Figure 7 shows the 3-D response surfaces of the individual and interaction effects of the parameters that influence the MC adsorption process on SSS. The 3-D curves were plotted by varying two parameters in the experimental domain while the third parameter is kept constant (at the center level). It was found that high adsorption efficiency can be attained at low initial concentrations and high pH (Figure 7b).

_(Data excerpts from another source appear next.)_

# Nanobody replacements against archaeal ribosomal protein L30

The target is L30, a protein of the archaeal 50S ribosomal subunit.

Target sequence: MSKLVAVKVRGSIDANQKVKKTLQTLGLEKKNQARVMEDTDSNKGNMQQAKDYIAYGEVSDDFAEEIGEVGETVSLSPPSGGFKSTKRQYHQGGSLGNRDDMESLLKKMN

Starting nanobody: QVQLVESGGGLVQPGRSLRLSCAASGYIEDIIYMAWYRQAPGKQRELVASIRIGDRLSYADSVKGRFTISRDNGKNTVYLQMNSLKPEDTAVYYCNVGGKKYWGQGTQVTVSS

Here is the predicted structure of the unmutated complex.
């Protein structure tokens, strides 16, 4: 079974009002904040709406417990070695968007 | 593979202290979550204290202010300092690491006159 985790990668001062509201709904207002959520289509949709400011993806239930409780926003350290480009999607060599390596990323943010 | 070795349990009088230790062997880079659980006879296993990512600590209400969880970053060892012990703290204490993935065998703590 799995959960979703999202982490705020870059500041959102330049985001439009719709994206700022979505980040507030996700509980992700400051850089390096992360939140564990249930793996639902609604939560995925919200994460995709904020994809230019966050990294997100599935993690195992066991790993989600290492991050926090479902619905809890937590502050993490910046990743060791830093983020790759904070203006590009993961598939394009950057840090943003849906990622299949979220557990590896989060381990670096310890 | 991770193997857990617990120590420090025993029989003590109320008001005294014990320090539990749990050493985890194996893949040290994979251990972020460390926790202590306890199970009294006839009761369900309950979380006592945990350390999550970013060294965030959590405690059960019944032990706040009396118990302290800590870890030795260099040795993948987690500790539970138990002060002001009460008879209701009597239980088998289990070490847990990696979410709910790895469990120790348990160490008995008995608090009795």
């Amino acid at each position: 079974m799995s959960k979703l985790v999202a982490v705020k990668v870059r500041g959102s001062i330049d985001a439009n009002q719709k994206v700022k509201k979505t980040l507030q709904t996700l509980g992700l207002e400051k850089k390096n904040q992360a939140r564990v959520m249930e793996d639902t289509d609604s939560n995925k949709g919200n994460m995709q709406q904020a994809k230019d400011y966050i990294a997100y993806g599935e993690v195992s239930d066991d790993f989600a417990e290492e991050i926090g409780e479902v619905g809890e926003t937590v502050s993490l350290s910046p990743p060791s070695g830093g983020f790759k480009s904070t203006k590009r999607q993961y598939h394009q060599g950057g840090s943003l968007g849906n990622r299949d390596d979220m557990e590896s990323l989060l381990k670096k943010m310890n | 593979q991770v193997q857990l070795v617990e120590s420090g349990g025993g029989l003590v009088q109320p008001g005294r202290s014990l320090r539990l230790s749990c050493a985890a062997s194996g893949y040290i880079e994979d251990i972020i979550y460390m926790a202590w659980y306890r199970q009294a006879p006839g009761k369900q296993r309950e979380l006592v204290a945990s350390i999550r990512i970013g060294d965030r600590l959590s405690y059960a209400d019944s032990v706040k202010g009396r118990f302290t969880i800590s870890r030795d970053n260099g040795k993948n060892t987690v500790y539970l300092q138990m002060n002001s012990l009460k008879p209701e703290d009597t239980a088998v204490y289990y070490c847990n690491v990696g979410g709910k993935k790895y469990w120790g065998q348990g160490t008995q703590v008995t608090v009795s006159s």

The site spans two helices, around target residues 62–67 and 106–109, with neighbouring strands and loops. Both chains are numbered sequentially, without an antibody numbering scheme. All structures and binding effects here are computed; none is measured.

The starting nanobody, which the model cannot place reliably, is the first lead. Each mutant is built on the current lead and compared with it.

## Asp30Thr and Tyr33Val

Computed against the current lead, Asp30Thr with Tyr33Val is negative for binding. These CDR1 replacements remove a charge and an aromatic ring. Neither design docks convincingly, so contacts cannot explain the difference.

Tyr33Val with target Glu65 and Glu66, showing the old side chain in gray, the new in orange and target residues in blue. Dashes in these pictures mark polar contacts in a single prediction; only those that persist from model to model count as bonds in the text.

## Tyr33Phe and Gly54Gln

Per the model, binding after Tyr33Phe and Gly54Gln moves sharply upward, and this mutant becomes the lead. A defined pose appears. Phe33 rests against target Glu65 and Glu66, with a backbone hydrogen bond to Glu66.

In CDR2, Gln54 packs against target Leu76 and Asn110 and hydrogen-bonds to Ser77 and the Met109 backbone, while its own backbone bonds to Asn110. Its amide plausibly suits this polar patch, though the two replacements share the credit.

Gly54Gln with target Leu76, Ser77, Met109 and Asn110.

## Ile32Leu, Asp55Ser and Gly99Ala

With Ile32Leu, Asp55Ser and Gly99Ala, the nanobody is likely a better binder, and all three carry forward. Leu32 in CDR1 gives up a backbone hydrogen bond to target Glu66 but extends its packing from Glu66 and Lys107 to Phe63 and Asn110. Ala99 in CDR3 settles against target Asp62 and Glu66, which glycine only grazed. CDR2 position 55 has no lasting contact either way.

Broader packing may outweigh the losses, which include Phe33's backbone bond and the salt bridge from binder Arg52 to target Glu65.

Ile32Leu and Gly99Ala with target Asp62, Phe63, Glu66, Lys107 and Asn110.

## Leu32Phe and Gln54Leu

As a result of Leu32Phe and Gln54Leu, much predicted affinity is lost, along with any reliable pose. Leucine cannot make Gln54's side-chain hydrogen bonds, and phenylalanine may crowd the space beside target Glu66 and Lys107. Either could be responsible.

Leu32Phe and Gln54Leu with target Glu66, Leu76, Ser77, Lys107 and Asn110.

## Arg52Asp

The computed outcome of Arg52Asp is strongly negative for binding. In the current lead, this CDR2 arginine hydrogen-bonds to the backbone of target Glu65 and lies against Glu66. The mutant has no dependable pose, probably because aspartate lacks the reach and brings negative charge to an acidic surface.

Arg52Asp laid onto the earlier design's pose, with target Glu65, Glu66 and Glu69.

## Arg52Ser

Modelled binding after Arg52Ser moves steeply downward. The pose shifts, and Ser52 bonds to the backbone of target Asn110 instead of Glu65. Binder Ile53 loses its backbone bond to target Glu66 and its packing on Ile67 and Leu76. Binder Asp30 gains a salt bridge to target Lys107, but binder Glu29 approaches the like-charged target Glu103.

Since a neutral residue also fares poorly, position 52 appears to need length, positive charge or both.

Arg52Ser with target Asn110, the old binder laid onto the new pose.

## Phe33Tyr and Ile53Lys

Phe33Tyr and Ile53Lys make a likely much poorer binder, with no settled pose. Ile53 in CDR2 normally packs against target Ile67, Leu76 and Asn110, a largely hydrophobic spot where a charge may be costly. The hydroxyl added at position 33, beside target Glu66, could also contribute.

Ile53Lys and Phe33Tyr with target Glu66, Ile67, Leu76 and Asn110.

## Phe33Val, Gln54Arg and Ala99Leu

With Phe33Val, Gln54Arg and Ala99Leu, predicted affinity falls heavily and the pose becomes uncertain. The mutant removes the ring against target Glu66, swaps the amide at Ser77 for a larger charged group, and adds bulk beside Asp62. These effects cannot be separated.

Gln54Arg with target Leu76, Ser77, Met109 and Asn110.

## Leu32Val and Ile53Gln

With respect to the effect of amount on adsorption efficiency, it can be seen in Figure 7a,c that high efficiency can be obtained when the adsorbent dosage of SSS is high [35]. This is confirmed by Figure 8 which shows the optimal conditions for maximum MC adsorption efficiency onto SSS.

Model terms with a p-value <0.05 are significant at a 95% confidence level, while terms with a p-value <0.05 do not affect the response [44].

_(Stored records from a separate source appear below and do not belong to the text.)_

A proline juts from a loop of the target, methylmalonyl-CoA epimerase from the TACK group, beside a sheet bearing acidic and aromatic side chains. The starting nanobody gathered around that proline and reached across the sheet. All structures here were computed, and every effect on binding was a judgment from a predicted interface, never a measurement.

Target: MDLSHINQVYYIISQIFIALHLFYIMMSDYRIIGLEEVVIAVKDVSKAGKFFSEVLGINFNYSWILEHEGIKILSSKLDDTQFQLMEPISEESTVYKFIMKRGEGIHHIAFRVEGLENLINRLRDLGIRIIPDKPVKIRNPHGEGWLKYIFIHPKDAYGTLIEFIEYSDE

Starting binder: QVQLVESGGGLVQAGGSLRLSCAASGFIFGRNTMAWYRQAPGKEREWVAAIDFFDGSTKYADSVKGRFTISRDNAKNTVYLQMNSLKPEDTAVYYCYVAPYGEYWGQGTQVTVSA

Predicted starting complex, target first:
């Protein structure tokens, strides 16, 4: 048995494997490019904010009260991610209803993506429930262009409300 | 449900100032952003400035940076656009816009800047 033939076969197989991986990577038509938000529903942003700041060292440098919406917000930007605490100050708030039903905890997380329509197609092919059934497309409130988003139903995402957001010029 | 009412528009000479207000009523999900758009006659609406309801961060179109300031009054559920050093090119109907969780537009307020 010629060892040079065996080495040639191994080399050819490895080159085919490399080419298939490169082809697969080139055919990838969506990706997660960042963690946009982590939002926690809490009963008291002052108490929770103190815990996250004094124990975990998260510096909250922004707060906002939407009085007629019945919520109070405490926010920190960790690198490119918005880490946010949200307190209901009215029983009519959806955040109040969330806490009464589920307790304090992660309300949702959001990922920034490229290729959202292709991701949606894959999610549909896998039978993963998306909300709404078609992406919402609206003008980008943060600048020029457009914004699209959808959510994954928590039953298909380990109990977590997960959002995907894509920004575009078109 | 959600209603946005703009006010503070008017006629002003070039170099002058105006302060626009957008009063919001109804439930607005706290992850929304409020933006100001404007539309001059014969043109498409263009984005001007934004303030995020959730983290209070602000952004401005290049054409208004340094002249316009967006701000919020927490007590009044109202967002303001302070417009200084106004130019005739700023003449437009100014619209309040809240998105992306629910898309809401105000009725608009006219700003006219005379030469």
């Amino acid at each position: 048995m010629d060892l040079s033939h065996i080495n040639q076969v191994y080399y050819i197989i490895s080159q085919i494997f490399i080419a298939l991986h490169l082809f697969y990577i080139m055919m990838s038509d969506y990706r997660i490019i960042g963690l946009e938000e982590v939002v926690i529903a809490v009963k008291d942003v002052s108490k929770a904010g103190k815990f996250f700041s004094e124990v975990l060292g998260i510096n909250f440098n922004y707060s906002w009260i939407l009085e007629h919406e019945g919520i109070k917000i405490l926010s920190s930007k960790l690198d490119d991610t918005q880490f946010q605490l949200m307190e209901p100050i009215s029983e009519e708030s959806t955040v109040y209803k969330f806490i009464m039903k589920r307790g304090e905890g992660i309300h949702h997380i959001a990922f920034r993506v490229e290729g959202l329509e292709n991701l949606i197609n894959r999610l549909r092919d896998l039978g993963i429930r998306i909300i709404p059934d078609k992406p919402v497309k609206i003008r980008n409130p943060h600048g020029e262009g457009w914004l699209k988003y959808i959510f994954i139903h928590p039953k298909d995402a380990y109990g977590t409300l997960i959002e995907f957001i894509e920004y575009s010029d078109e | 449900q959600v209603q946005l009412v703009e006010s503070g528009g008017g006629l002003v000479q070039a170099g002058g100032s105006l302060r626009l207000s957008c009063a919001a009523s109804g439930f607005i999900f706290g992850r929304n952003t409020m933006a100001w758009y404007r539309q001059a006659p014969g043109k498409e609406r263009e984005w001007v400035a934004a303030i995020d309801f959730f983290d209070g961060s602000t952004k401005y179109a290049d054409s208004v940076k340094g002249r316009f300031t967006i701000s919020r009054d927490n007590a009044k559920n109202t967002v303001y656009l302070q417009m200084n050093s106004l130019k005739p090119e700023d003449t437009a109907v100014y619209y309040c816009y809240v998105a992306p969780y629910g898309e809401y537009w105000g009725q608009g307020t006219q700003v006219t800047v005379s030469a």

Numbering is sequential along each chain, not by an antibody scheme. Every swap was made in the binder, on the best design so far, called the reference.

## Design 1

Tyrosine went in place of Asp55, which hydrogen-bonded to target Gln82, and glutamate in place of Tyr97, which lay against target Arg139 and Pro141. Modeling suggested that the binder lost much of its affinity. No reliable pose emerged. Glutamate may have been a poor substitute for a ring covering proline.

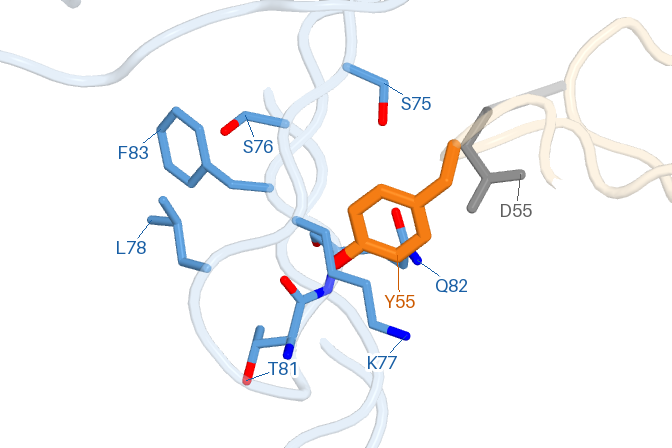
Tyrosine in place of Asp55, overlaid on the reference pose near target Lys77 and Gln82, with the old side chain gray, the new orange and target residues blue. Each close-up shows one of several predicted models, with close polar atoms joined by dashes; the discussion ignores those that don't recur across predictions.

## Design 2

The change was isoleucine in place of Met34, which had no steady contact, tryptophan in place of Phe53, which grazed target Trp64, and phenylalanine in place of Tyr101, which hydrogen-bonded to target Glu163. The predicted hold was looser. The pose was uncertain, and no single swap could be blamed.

Based on the analysis of the statistical results, it can be concluded that the resulting quadratic model is adequate and appropriate for describing the relationship between experimental parameters and adsorption efficiency [35].

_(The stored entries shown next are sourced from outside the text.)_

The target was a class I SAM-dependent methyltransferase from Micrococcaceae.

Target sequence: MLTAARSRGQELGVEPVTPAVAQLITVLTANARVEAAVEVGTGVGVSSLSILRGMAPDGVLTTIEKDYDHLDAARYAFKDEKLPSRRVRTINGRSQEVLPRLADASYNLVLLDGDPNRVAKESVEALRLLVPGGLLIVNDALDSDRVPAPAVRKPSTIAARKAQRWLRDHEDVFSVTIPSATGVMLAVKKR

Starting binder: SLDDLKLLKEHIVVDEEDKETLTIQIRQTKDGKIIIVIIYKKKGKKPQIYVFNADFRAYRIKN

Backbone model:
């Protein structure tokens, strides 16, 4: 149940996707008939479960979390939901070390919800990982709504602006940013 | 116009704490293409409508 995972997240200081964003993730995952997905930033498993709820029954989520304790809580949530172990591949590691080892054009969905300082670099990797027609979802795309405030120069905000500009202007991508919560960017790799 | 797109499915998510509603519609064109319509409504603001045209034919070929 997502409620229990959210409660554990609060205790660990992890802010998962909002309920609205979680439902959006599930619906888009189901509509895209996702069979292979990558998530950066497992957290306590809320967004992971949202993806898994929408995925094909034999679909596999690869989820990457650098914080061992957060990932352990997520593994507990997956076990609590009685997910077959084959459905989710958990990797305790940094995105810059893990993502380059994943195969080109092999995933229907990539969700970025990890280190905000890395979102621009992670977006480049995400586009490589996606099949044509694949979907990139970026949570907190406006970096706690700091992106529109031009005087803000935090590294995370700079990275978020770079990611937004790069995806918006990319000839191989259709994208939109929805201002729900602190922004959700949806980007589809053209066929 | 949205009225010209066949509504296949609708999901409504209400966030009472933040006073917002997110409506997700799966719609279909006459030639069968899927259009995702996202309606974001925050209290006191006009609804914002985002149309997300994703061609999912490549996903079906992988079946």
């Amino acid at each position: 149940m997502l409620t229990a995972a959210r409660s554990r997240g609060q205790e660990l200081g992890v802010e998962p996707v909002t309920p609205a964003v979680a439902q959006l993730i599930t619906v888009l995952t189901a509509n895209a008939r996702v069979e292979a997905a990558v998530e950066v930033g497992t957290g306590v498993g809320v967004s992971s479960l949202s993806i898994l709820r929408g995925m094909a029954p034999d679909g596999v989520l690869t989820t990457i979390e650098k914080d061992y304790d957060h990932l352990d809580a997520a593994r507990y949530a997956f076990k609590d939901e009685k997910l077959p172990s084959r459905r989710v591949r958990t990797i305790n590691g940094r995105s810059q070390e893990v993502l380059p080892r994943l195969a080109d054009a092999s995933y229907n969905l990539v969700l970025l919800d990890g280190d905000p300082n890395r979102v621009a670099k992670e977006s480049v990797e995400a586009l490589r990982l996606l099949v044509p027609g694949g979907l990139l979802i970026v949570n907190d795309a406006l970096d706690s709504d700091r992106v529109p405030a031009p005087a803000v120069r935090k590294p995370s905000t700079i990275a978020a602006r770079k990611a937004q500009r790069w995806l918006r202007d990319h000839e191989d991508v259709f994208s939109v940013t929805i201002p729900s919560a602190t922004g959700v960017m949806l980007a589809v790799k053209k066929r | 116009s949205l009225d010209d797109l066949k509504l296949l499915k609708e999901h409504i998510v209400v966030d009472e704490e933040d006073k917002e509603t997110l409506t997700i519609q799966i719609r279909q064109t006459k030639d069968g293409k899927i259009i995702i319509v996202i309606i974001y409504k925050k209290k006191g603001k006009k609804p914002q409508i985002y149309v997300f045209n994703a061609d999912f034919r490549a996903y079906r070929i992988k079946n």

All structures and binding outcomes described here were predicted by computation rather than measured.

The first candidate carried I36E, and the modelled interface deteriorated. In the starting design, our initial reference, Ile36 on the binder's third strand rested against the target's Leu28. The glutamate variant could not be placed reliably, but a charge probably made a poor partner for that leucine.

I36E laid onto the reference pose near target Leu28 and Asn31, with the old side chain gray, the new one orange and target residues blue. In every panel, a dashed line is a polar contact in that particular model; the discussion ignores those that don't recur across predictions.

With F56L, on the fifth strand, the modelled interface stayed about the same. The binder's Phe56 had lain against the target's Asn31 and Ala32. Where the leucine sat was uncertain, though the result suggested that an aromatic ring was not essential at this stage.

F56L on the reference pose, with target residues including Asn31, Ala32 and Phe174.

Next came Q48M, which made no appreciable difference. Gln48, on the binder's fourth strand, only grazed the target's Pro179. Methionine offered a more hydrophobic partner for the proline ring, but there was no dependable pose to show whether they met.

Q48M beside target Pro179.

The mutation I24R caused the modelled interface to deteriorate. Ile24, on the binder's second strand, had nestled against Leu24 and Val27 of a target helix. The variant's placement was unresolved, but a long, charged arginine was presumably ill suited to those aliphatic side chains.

Moreover, the optimization of the operating conditions was conducted using the maximum response function (Y = 98.77%) which could be obtained by taking the following operating conditions: Ci = 20 mg /L, m = 2.4 g/L and pH = 8.9.

The predicted optimal adsorption yield was verified by performing three tests under optimal operating conditions (Y = 95.58%). The standard deviation of the achieved experimental results in comparison to the theoretical results is 2.25. Thus, it can be concluded that the model describing the adsorption of MC on SSS is valid.

4. Conclusions

In this work, two approaches were used, the first was the evaluation of MC adsorption on SSS by kinetic, thermodynamic and equilibrium studies; and the second was modeling with an experimental Box–Behnken design. The equilibrium data indicated that the adsorption was fast and achieved within 120 min of contact time. Analyses of the kinetic and isotherm models revealed that the experimental data were well fitted by the pseudo-second order model and the Temkin isotherm, respectively. The adsorption process was shown to be controlled by intra-particle diffusion in the later stages. The thermodynamic study showed that adsorption was endothermic, spontaneous, and thus followed a physisorption mechanism. Furthermore, BBD design was appropriate for determining the optimal conditions for MC adsorption onto SSS. The optimal conditions of adsorption are an adsorbent dose of 2.4 g/L, an initial MC concentration of 20 mg/L and pH = 8,9 with a solution temperature of 25 °C; in these conditions the adsorption efficiency was 95.58%. Thus, SSS may be considered as a cheap and excellent adsorbent that shows excellent adsorptive characteristics for the removal of MC from aqueous solutions.